Goal of the exercise: Work out how many lines below contain the word "ELTLEQYEEINDALFDIFFEYNDLLRSLGAYSERALDILEAIQDAIEVTHDIMEELAEEEEANQ". Only the number is wanted.

[Records from a data source]
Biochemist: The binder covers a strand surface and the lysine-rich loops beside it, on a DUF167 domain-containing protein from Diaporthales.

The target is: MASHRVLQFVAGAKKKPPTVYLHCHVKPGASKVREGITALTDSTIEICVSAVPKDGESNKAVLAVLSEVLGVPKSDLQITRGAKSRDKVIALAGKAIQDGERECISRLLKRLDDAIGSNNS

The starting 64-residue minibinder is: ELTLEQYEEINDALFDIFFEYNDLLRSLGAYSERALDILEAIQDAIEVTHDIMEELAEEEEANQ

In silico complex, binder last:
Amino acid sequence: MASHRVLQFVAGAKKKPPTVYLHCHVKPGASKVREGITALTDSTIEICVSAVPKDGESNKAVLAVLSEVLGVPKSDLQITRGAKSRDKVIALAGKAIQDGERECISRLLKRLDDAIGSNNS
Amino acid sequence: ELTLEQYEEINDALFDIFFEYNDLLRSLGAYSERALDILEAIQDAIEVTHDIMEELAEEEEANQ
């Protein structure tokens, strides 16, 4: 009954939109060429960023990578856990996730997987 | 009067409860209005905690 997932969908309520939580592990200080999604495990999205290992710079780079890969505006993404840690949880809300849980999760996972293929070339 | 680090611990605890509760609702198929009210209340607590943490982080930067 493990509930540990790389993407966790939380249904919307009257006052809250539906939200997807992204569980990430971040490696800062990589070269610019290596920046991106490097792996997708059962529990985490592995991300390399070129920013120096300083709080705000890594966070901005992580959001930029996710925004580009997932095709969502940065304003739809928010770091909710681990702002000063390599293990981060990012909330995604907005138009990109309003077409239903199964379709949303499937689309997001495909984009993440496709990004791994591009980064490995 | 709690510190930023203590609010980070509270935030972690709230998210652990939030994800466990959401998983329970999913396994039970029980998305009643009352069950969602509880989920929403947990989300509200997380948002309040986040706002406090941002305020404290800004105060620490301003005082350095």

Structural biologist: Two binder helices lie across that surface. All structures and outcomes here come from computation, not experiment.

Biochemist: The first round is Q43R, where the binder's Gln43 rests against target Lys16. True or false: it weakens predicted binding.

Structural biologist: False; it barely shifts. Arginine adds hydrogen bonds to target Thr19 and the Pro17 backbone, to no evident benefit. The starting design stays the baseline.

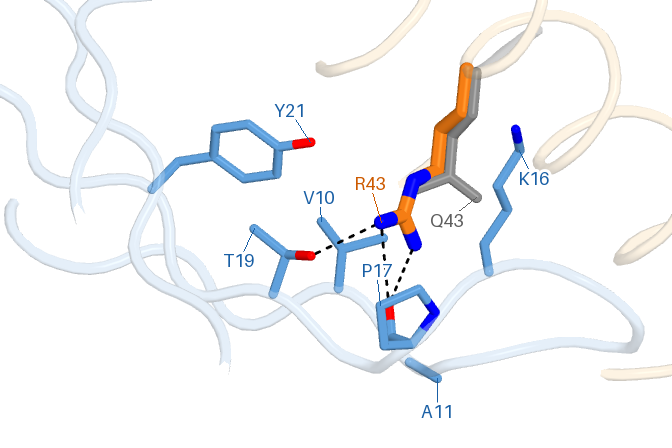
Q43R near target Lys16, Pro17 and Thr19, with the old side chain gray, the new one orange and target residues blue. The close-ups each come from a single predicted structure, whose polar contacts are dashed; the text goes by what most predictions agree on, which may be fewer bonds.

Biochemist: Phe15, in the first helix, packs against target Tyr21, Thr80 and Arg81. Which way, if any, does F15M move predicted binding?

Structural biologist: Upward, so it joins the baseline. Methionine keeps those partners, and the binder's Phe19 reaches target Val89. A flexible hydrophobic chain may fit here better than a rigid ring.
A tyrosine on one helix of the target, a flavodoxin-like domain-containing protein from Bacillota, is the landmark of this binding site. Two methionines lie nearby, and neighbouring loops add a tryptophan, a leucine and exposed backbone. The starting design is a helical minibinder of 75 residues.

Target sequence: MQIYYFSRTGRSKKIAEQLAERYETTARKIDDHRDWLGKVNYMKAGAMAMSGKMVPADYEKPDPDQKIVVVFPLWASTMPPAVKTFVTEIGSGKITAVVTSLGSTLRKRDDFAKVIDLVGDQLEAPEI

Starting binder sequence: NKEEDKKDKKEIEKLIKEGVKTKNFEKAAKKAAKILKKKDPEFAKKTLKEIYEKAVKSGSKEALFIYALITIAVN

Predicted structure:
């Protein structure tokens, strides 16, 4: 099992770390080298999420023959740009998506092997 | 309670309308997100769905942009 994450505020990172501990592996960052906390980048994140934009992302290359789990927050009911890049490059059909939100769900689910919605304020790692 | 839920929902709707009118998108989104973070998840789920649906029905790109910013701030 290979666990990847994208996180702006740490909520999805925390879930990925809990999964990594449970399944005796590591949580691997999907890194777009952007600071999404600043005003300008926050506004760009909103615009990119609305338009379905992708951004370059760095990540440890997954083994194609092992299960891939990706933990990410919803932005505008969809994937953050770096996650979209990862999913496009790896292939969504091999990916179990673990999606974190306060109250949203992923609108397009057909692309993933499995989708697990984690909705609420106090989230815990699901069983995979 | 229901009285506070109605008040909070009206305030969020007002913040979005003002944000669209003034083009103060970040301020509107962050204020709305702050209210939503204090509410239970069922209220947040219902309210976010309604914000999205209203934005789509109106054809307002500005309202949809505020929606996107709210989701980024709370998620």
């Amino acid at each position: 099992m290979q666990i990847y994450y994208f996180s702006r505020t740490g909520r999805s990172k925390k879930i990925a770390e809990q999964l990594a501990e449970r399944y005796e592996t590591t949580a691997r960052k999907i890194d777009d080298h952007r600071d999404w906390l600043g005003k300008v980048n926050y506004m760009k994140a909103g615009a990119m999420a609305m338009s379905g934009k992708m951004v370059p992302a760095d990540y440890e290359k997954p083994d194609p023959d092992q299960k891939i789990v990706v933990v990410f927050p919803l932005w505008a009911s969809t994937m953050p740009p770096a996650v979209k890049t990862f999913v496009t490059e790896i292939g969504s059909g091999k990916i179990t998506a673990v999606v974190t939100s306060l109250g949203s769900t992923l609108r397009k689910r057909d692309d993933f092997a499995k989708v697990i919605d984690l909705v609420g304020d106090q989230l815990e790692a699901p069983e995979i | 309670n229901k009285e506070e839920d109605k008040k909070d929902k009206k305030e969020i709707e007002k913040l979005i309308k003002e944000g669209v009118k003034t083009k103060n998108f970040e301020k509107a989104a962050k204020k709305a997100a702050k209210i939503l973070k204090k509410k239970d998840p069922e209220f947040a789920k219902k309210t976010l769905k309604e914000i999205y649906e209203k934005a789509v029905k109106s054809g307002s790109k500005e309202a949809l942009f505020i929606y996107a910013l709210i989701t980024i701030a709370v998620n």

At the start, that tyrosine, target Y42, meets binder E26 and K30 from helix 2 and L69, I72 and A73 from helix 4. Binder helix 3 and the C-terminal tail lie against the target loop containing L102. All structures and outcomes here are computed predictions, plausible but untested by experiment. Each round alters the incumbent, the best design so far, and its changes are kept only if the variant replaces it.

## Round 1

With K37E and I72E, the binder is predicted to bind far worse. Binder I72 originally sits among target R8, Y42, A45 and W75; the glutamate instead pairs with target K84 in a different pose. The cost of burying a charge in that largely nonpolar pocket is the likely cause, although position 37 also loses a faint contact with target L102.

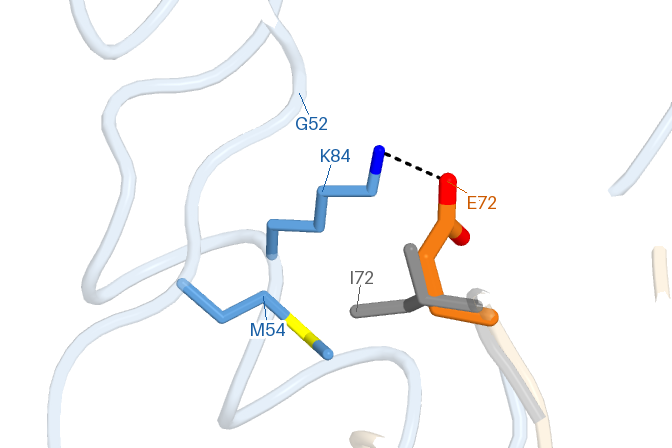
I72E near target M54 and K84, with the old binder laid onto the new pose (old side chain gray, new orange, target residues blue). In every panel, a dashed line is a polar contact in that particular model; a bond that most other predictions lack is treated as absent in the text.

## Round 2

---

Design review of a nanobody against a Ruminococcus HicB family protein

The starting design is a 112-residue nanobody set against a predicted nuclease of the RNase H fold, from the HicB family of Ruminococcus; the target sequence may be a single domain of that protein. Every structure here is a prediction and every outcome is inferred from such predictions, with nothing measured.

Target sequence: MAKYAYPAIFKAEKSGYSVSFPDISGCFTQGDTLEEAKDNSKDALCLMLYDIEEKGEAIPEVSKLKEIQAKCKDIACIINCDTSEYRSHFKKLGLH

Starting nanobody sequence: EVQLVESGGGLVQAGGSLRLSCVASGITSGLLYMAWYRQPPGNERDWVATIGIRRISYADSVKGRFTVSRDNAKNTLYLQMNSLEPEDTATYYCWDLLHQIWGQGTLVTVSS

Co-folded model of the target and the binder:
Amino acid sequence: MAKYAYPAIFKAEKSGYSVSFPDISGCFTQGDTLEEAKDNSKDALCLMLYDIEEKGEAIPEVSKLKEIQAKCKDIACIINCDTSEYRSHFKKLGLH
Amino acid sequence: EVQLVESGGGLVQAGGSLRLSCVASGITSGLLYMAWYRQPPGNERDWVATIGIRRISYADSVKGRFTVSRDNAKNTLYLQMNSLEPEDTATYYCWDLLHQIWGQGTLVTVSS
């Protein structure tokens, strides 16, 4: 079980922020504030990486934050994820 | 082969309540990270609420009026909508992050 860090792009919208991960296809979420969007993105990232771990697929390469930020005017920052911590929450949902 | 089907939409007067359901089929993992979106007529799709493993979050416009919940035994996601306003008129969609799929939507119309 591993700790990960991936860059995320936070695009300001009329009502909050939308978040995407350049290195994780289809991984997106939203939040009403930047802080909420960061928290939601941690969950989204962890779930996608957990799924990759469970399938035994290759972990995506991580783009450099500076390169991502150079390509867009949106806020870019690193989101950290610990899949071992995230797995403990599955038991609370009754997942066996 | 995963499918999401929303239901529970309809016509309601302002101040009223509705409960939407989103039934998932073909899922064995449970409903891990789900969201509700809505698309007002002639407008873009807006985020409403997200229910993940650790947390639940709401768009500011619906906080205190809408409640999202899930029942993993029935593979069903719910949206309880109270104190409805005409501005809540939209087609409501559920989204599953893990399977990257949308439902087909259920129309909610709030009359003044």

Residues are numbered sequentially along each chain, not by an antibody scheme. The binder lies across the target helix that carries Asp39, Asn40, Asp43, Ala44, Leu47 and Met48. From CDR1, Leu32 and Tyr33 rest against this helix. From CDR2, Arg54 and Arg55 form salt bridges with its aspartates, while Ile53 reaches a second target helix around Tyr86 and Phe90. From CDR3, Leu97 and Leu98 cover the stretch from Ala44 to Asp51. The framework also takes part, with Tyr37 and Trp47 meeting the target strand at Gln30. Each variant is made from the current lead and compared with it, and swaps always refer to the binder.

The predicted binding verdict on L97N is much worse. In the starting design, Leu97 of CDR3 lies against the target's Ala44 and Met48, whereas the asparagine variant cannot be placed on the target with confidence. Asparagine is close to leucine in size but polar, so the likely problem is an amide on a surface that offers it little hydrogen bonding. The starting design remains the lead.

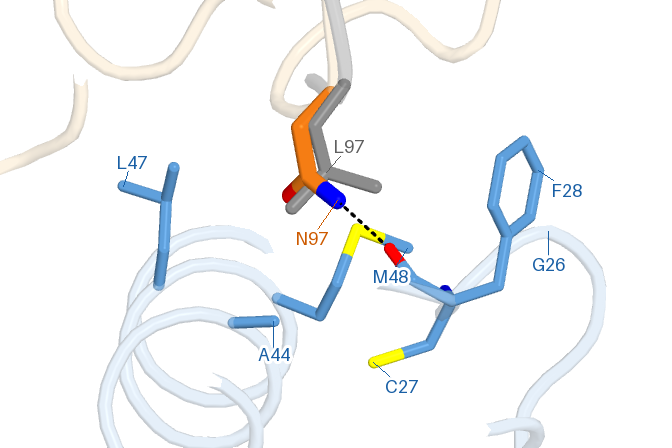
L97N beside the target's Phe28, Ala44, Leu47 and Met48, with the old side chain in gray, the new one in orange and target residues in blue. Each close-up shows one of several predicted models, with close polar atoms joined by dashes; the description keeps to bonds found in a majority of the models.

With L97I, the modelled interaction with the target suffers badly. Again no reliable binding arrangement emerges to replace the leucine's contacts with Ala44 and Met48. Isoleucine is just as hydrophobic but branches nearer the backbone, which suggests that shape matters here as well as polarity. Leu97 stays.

---

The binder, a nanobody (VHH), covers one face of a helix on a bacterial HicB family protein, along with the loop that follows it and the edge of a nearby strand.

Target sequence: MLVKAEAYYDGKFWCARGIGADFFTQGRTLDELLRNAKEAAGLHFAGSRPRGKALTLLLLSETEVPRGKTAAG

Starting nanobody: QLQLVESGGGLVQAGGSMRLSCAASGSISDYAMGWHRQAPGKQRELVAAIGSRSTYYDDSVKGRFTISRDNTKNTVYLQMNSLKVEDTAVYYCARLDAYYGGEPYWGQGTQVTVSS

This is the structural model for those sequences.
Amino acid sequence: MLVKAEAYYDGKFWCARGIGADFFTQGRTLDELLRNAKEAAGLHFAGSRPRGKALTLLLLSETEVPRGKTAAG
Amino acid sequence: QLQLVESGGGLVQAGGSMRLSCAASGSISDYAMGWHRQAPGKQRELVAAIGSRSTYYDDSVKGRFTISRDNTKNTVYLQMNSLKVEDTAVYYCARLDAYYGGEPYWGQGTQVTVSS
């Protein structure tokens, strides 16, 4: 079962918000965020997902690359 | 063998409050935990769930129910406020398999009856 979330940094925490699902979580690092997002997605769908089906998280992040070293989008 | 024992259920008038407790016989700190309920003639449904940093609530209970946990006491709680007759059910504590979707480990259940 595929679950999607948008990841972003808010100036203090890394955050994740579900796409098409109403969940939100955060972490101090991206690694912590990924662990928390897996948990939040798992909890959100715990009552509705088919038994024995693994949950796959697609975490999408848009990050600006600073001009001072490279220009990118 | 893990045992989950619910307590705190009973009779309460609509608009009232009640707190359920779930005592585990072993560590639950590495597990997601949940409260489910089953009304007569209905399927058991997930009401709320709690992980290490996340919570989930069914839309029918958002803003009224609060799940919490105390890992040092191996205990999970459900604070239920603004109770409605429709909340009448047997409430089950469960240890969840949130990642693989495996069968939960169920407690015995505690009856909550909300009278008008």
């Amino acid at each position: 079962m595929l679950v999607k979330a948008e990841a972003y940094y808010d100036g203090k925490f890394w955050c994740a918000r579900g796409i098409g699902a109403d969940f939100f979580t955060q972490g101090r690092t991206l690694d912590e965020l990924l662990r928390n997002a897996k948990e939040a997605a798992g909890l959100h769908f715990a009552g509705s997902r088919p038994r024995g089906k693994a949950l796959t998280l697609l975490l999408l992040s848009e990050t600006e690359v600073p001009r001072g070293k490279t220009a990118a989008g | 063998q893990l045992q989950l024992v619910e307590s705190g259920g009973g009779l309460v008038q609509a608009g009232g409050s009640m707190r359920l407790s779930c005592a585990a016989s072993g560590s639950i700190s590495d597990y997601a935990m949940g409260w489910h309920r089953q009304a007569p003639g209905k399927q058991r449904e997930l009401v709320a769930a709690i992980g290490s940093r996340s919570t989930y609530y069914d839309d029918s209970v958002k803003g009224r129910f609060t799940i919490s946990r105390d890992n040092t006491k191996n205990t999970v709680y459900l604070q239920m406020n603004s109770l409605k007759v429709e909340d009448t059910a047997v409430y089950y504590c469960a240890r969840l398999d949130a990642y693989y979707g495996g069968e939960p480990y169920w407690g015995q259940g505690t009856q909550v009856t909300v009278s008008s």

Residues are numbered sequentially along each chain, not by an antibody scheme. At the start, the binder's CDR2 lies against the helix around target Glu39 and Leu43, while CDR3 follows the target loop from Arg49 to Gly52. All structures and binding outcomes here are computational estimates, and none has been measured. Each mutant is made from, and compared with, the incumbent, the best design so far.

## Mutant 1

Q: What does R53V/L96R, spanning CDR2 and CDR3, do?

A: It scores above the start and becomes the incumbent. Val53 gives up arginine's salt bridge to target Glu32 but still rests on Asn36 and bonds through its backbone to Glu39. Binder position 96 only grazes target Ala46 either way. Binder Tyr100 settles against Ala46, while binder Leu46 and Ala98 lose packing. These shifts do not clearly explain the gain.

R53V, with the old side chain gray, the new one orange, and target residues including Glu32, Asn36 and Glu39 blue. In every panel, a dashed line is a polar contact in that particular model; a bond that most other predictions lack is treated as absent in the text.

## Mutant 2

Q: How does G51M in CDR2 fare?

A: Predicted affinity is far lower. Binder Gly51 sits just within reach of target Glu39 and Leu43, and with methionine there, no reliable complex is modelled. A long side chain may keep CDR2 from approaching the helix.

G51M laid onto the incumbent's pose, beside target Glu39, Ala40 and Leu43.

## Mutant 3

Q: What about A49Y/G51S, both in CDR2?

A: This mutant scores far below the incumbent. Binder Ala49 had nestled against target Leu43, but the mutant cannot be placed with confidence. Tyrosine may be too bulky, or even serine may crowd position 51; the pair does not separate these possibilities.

The answer: 2